**Assignment**
Among the entries, find the lines with the string "lower" and report them.

**Source data**
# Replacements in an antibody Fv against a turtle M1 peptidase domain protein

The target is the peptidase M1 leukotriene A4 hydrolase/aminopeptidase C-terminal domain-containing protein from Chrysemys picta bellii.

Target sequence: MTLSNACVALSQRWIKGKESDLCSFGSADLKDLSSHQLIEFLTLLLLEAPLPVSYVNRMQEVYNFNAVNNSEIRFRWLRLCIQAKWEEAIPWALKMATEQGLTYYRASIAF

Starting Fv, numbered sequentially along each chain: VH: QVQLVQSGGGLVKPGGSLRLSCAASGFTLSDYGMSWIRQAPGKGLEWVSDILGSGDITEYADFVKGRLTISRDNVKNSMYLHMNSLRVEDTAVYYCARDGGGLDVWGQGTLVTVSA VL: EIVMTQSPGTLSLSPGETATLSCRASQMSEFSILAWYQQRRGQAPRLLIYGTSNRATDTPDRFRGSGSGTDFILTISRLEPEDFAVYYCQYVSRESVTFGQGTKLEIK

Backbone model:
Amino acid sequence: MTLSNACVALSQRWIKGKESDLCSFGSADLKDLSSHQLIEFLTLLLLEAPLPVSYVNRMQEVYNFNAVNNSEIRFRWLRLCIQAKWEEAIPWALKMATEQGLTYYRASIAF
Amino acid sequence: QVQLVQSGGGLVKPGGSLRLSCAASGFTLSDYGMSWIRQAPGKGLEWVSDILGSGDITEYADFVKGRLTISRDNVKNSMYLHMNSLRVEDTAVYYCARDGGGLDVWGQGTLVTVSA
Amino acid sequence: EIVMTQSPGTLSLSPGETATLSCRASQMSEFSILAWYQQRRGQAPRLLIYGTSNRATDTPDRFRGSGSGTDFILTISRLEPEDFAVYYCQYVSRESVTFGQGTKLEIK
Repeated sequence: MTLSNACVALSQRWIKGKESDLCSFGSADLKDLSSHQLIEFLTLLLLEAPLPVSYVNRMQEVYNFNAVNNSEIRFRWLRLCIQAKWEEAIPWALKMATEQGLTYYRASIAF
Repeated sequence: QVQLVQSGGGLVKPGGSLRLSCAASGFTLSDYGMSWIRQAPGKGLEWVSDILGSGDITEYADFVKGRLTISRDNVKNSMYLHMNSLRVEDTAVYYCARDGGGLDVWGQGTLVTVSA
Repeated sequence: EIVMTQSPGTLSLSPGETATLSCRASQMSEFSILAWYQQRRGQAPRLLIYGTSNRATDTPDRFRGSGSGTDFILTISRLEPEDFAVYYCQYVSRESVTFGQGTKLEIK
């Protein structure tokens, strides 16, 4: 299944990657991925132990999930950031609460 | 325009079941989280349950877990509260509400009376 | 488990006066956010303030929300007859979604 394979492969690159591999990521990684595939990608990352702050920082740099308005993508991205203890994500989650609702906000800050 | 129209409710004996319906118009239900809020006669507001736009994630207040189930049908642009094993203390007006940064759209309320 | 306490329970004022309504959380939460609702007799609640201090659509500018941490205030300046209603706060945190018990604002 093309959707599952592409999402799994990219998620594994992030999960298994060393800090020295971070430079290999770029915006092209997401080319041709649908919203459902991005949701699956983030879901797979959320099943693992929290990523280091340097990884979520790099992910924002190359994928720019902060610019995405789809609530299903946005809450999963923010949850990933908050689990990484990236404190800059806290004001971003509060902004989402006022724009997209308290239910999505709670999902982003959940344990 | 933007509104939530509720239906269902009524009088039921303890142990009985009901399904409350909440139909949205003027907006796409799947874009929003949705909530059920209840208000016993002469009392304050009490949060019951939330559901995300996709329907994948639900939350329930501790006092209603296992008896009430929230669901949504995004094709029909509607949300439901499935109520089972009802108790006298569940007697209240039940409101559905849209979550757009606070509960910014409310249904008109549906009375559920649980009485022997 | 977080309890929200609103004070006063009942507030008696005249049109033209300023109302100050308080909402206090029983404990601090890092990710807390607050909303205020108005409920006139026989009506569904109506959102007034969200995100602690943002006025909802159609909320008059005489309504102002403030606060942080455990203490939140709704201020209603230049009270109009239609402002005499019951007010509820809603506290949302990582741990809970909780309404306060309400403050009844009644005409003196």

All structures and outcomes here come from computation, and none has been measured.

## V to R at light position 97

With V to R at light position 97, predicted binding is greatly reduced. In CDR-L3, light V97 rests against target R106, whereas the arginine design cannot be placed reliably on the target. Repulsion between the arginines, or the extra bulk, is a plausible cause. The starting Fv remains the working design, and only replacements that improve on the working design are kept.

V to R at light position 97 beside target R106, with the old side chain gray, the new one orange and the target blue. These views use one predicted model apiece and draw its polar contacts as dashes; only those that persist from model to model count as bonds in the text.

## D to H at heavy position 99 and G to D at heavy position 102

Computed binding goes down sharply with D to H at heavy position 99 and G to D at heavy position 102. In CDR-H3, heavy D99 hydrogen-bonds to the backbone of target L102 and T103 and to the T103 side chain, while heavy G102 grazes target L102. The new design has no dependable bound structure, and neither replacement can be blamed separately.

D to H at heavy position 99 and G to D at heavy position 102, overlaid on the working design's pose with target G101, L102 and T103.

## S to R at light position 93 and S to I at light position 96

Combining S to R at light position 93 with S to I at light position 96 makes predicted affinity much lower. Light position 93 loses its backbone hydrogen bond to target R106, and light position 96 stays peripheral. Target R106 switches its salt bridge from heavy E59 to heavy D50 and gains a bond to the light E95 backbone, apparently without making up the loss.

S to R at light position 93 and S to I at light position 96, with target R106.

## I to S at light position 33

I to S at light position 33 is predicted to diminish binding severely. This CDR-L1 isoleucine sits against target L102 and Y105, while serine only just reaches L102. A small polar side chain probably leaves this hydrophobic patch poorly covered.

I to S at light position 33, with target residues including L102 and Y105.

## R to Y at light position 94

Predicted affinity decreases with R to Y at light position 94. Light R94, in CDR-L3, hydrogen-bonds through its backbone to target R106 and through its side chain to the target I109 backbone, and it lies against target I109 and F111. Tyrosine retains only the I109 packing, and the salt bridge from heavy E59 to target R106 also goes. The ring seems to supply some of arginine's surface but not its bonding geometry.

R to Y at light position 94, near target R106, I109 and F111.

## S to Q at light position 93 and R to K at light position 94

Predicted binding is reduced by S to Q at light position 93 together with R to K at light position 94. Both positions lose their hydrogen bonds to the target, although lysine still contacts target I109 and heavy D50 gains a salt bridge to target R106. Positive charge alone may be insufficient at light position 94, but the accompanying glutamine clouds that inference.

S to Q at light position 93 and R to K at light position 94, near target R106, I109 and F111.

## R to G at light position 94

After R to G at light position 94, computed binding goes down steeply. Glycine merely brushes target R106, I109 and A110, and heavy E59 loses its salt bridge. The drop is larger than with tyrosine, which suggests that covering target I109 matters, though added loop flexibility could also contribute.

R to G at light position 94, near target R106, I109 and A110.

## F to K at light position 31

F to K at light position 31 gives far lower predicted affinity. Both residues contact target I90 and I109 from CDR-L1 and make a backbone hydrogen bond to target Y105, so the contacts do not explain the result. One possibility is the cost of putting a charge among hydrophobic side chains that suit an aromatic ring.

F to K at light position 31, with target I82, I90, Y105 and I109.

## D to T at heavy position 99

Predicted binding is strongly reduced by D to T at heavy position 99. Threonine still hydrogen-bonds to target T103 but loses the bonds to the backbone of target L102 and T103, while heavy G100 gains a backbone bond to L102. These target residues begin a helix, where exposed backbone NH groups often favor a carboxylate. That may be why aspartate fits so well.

**Written answer**
Combining S to R at light position 93 with S to I at light position 96 makes predicted affinity much lower. Light position 93 loses its backbone hydrogen bond to target R106, and light position 96 stays peripheral. Target R106 switches its salt bridge from heavy E59 to heavy D50 and gains a bond to the light E95 backbone, apparently without making up the loss.
F to K at light position 31 gives far lower predicted affinity. Both residues contact target I90 and I109 from CDR-L1 and make a backbone hydrogen bond to target Y105, so the contacts do not explain the result. One possibility is the cost of putting a charge among hydrophobic side chains that suit an aromatic ring.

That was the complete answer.